Results: Twenty-three pts diagnosed with both a MPD and amyloidosis were identified. Thirteen (56.5%) were male, 10 (43%) were female. Eleven (47.8%) were initially diagnosed at the Mayo Clinic. Types of amyloidosis were as follows: Eleven (47%) had immunoglobulin light-chain (AL), four had localized (17%), two (8.7%) had wild-type transthyretin (ATTR), one (4.3%) had mutant ATTR, and five (21.8%) were unknown. Types of MPD were as follows: Seven (30%) had polycythemia vera (PV), seven (30%) had chronic myelogenous leukemia (CML), five (22%) had myelofibrosis, and four (17%) had essential thrombocytosis (ET). Fifteen (65%) were initially diagnosed with a MPD. Median time to last follow-up from second diagnosis was 1.7 years, and median time to death following second diagnosis was 1.4 years. The mortality rate was 87% in the total population. The median time to death for AL and PV was 2.7 years, AL and CML 1.0 years, and AL and ET 1.17 years. Myelofibrosis did not occur with AL. The most common combination was AL and PV, which accounted for five (22%) of the cases.
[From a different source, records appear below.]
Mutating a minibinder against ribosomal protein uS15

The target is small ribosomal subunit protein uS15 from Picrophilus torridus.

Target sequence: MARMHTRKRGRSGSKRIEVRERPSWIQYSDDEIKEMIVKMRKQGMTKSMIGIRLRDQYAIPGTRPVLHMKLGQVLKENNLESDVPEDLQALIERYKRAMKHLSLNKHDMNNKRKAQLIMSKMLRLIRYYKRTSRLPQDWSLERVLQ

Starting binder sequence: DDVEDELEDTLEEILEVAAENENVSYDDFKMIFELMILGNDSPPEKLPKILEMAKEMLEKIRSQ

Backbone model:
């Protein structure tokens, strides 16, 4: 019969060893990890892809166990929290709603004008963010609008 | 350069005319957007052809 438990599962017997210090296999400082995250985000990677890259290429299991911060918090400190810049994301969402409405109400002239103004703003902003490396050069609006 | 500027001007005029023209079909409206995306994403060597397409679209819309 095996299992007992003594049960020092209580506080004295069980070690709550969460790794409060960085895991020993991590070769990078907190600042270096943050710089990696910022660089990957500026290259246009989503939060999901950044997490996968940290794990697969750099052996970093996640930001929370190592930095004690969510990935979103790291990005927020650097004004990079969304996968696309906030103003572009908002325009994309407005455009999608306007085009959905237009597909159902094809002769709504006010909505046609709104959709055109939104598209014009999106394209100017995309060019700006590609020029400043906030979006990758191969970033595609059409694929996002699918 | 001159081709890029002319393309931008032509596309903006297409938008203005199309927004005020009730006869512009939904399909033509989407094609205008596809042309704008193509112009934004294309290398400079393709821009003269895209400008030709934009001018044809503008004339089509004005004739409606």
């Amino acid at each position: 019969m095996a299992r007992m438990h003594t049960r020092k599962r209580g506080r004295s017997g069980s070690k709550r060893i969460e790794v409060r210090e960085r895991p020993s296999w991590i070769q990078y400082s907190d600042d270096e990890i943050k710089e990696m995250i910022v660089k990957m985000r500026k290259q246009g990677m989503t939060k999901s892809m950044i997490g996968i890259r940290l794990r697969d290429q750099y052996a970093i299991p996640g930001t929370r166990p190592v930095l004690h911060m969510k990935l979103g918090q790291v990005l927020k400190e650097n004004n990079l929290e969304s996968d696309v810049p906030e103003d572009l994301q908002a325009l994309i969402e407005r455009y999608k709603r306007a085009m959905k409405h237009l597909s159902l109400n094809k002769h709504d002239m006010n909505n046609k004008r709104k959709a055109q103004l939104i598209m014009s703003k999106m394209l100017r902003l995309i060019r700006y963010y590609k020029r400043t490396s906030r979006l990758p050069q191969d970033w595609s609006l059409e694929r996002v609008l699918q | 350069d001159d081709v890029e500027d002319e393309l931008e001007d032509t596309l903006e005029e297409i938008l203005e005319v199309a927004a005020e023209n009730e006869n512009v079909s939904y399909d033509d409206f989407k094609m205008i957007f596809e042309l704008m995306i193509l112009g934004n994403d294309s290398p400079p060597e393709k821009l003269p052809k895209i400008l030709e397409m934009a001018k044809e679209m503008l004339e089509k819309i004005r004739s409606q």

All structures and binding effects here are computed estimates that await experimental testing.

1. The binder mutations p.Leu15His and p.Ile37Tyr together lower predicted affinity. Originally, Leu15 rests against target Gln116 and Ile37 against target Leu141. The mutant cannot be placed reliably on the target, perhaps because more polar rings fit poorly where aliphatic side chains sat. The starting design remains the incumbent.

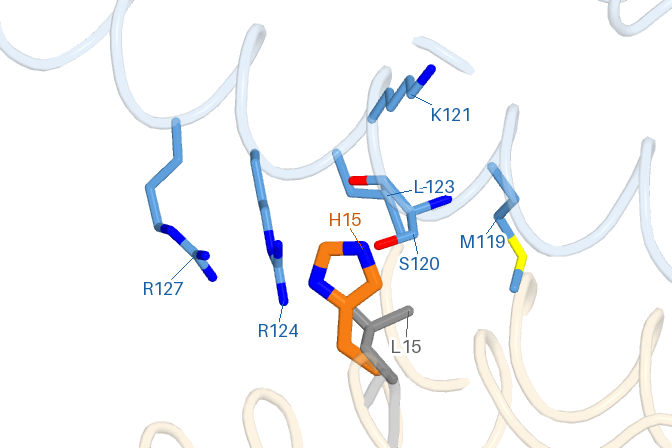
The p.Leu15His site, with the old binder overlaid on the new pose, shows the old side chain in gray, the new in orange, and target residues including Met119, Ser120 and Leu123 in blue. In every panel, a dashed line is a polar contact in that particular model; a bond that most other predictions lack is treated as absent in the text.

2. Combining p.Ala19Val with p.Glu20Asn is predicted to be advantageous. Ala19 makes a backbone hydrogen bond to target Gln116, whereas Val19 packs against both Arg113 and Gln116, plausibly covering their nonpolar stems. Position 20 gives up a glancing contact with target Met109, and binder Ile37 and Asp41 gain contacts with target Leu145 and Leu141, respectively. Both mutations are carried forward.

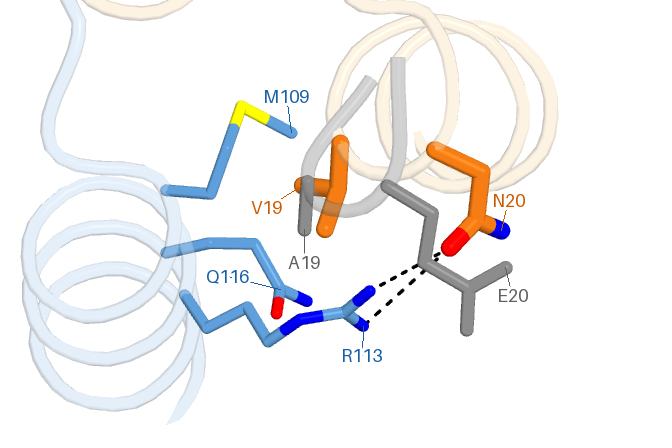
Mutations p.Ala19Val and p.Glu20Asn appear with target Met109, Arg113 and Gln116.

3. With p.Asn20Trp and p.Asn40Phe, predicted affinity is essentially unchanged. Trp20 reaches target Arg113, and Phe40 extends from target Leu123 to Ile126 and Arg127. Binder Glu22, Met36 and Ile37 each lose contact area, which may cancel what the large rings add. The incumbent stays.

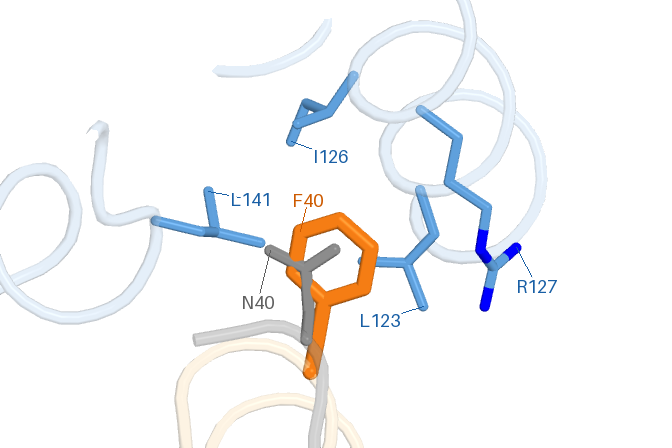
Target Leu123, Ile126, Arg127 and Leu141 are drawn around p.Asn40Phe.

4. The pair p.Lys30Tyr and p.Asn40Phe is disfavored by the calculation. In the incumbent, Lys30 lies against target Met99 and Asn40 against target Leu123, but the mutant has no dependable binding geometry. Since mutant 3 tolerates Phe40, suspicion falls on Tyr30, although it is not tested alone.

Treatment regimens for the patients with AL were varied. Multiple drugs were combined with dexamethasone including melphalan, velcade, pomalidomide, lenalidomide, doxorubicin, and revlimid. Cyclophosphamide, bortezomib, and dexamethasone (CyBorD) were used in two cases. The mean time to diagnosis of amyloidosis from symptom onset was 10.3 months.

Prevalences of AL and a MPD in 2014 and 2015 at the Mayo Clinic were 2.8% and 1.5%, respectively.

Conclusions: The mortality rate for the combined diagnoses is high. The most common combination of diagnoses was that of AL and PV, which was associated with a mean time to death of 2.7 years.